Aims: To address the limitations of traditional diagnostic methods for mitral valve prolapse (MVP), specifically fibroelastic deficiency (FED) and Barlow's disease (BD), by introducing an automated diagnostic approach utilizing multi-view echocardiographic sequences and deep learning.
Methods and results: An echocardiographic data set, collected from Zhongshan Hospital, Fudan University, containing apical 2 chambers (A2C), apical 3 chambers (A3C), and apical 4 chambers (A4C) views, was employed to train the deep learning models. We separately trained view-specific and view-agnostic deep neural network models, which were denoted as MVP-VS and MVP view-agonistic (VA), for MVP diagnosis. Diagnostic accuracy, precision, sensitivity, F1-score, and specificity were evaluated for both BD and FED phenotypes. MVP-VS demonstrated an overall diagnostic accuracy of 0.94 for MVP. In the context of BD diagnosis, precision, sensitivity, F1-score, and specificity were 0.83, 1.00, 0.90, and 0.92, respectively. For FED diagnosis, the metrics were 1.00, 0.83, 0.91, and 1.00. MVP-VA exhibited an overall accuracy of 0.95, with BD-specific metrics of 0.85, 1.00, 0.92, and 0.94 and FED-specific metrics of 1.00, 0.83, 0.91, and 1.00. In particular, the MVP-VA model using mixed views for training demonstrated efficient diagnostic performance, eliminating the need for repeated development of MVP-VS models and improving the efficiency of the clinical pipeline by using arbitrary views in the deep learning model.

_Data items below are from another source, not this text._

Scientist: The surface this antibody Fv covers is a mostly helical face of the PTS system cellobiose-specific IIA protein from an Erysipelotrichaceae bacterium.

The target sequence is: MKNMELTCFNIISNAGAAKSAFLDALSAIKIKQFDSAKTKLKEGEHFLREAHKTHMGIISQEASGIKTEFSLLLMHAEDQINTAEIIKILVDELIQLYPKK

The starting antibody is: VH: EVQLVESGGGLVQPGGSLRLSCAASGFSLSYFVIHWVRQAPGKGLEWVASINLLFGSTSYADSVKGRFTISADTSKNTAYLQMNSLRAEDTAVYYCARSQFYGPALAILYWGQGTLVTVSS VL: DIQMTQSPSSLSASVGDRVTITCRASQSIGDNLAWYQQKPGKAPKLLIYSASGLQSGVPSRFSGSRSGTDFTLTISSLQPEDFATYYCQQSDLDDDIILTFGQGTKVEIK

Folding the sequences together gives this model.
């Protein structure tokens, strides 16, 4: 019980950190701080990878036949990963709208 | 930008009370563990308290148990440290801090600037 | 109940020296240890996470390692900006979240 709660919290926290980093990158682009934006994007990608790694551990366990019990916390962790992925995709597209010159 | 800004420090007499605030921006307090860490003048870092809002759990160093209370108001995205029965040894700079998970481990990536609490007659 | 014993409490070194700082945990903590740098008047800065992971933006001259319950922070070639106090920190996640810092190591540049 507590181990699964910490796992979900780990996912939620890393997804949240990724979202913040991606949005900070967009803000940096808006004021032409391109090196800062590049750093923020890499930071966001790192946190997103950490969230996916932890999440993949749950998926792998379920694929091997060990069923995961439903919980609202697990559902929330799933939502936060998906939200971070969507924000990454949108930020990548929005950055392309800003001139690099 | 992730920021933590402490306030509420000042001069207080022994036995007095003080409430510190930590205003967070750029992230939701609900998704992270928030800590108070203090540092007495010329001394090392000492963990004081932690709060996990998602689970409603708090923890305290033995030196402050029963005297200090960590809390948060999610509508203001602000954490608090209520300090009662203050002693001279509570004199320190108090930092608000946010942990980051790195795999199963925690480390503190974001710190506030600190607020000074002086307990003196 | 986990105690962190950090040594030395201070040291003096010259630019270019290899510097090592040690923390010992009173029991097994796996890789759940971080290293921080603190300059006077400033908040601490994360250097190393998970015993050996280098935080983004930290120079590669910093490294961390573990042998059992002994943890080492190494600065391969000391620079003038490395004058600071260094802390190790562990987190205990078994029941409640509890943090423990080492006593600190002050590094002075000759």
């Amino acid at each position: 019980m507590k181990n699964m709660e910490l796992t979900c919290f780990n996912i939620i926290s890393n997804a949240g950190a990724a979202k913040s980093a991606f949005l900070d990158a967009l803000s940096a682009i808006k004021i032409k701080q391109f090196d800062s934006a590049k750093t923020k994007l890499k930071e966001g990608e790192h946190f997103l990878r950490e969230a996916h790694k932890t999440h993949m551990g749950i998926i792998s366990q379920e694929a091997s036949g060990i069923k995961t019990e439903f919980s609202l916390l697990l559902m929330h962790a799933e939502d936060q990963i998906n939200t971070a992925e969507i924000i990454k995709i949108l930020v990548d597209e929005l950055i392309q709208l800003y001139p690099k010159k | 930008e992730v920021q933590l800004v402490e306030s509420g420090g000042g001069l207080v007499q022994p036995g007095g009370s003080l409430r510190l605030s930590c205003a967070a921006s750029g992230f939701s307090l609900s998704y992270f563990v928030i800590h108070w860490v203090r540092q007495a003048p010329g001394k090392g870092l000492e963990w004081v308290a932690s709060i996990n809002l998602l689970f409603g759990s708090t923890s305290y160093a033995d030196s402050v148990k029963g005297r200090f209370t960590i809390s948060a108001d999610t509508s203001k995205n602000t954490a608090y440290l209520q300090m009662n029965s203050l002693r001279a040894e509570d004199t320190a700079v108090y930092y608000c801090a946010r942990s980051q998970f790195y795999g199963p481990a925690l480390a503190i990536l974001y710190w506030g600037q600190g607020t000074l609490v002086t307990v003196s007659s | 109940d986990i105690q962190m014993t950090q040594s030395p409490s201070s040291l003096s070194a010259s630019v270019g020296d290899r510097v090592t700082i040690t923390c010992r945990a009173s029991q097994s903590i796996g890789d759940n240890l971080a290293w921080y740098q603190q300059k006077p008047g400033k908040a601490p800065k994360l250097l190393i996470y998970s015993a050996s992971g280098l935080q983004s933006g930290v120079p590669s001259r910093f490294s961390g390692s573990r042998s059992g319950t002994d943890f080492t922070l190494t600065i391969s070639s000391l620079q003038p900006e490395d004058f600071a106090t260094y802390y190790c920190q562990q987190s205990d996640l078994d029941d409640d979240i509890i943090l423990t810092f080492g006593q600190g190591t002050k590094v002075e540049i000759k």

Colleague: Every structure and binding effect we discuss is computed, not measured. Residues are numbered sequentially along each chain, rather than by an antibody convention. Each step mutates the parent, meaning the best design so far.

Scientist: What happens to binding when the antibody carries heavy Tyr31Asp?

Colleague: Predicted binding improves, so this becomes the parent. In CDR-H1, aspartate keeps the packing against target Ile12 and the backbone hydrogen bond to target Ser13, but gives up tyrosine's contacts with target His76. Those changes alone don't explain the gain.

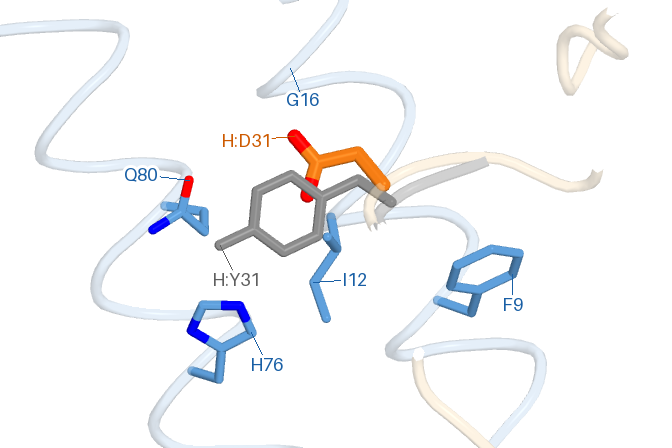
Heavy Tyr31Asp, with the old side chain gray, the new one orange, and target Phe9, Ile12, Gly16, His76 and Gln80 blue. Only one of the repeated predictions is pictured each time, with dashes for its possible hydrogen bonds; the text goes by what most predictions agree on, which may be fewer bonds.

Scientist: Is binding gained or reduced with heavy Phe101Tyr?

Conclusion: This study pioneers the integration of artificial intelligence into MVP diagnosis and demonstrates the effectiveness of deep neural networks in overcoming the challenges of traditional diagnostic methods. The efficiency and accuracy of the proposed automated approach suggest its potential for clinical applications in the diagnosis of valvular heart disease.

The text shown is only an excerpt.